Summary: after a discussion with R.E., I submit a suggestion about improving
the API of free Unices with useful features such as open(path,O_NULL);
Dear Free *n*x Kernel Hackers,
I've been discussing today with old-time Unix hacker (since V6 or so)
Robert.Ehrlich@inria.fr about possible improvements in the design
of Unix APIs in general, and to the Linux kernel in particular.
I'd like to share a summary with you,
since your are the ones fit to implement them or not.
(Comments in parentheses are purely mine).
The starting point of the discussion was an unexplained corruption
of a Linux ext2 fs partition on a friend's machine.
Our common friend (Bernard.Lang@inria.fr) had found
that 4 subdirectories in his large persistent web cache were corrupted:
their type, size, dates, access rights, attributes, etc, were garbled.
Obviously, a directory inode has been filled with random garbage.
As I happened to pass by, I helped Bernard kill the processes
that had files opened on the mounted drive, so as to fsck it.
The corrupted directories were lost.
They happily weren't critical data, but still an annoying thing to lose them
(who knows, maybe some of the files are now lost pearls of the Internet?).
After fsck, Bernard tried to remove the files,
but there remained one that garbled meta-data had made into
a non-existing block device, that would resist rm -f.
On Friday morning (I guess, since Robert wasn't there on Thursday),
Bernard asked help from Robert.

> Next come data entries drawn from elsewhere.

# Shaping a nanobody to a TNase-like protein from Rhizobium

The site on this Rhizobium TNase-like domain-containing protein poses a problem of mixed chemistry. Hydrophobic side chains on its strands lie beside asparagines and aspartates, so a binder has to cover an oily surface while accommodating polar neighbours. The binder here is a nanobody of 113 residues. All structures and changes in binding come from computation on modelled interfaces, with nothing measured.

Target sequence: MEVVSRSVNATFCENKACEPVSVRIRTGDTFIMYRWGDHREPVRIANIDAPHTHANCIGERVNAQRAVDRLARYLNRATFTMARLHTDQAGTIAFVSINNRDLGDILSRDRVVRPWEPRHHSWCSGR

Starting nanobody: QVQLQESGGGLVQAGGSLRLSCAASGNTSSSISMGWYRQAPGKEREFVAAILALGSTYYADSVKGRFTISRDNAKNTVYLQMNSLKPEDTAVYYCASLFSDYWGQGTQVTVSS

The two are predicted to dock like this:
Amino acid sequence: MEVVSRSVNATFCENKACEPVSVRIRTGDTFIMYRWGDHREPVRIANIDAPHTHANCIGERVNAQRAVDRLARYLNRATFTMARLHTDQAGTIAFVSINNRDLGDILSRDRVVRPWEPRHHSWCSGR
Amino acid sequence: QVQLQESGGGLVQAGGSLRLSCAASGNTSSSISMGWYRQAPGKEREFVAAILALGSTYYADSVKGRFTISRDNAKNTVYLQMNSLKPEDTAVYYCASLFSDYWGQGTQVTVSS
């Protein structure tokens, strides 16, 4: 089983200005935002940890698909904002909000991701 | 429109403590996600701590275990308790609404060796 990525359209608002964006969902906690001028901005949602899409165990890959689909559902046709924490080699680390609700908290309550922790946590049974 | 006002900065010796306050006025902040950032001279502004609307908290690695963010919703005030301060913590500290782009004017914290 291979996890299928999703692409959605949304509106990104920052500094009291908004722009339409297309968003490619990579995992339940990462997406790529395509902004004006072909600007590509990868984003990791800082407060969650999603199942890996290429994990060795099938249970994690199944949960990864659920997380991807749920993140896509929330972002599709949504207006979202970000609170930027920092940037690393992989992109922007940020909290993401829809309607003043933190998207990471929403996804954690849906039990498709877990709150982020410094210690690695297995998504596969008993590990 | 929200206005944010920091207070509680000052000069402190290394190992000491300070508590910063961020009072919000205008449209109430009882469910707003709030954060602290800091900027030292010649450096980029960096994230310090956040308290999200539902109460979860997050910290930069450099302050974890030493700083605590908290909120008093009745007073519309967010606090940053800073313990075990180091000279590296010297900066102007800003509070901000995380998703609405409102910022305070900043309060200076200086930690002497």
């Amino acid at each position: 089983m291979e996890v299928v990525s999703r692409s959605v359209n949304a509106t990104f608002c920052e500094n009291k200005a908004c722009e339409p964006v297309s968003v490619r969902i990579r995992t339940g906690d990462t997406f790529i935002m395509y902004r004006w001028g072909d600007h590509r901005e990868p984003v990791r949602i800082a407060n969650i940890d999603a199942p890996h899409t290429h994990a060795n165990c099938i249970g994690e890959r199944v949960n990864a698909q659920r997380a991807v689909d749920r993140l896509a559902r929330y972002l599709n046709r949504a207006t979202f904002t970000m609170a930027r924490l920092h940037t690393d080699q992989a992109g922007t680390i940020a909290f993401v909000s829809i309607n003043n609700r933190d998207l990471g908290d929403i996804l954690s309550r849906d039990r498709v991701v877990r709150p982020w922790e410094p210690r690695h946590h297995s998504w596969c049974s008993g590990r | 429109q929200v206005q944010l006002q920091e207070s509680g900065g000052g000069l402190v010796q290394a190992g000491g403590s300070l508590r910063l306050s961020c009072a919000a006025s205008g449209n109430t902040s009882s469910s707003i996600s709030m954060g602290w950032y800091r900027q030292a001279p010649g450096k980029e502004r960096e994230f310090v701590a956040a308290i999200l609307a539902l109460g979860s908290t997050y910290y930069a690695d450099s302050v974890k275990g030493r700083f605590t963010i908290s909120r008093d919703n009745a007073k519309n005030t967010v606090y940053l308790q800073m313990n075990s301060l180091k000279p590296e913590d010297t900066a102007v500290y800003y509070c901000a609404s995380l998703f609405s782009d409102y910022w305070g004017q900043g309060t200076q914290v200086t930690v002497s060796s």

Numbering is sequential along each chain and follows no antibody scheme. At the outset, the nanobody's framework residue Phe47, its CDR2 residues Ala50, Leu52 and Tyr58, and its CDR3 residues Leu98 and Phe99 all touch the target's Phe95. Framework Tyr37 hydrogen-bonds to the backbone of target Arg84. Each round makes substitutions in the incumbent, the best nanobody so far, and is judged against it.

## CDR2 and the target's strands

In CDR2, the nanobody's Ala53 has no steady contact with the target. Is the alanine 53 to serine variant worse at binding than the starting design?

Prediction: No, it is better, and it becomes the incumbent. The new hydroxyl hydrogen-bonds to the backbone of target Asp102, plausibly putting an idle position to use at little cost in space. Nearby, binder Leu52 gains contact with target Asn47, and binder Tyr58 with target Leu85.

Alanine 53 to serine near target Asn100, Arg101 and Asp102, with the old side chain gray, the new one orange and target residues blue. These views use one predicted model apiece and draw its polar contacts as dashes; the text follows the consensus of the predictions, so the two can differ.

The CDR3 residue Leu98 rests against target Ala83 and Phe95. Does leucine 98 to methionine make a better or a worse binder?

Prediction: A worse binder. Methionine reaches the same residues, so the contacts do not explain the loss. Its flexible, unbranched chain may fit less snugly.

Robert tried to figure out what went wrong,
and soon ended up examining a binary dump of the bad block
and reading the kernel source code to understand.
He realized that the device had an immutable attribute.
He tried to change the attribute with open() and ioctl()
(having learnt about the immutable flag and its behavior
by reading kernel sources for rm, and grep'ing for the flag
in the rest of the kernel; he didn't know about chattr;
chattr must do the same, anyway).
However, the problem is that to change the attribute,
you have to open the file before you can ioctl() on it;
but the file didn't exist (a non-existing device!)
and thus couldn't be opened successfully.
Robert had to hand-remove the immutable flag
(I guess, by accessing the relevant block directly).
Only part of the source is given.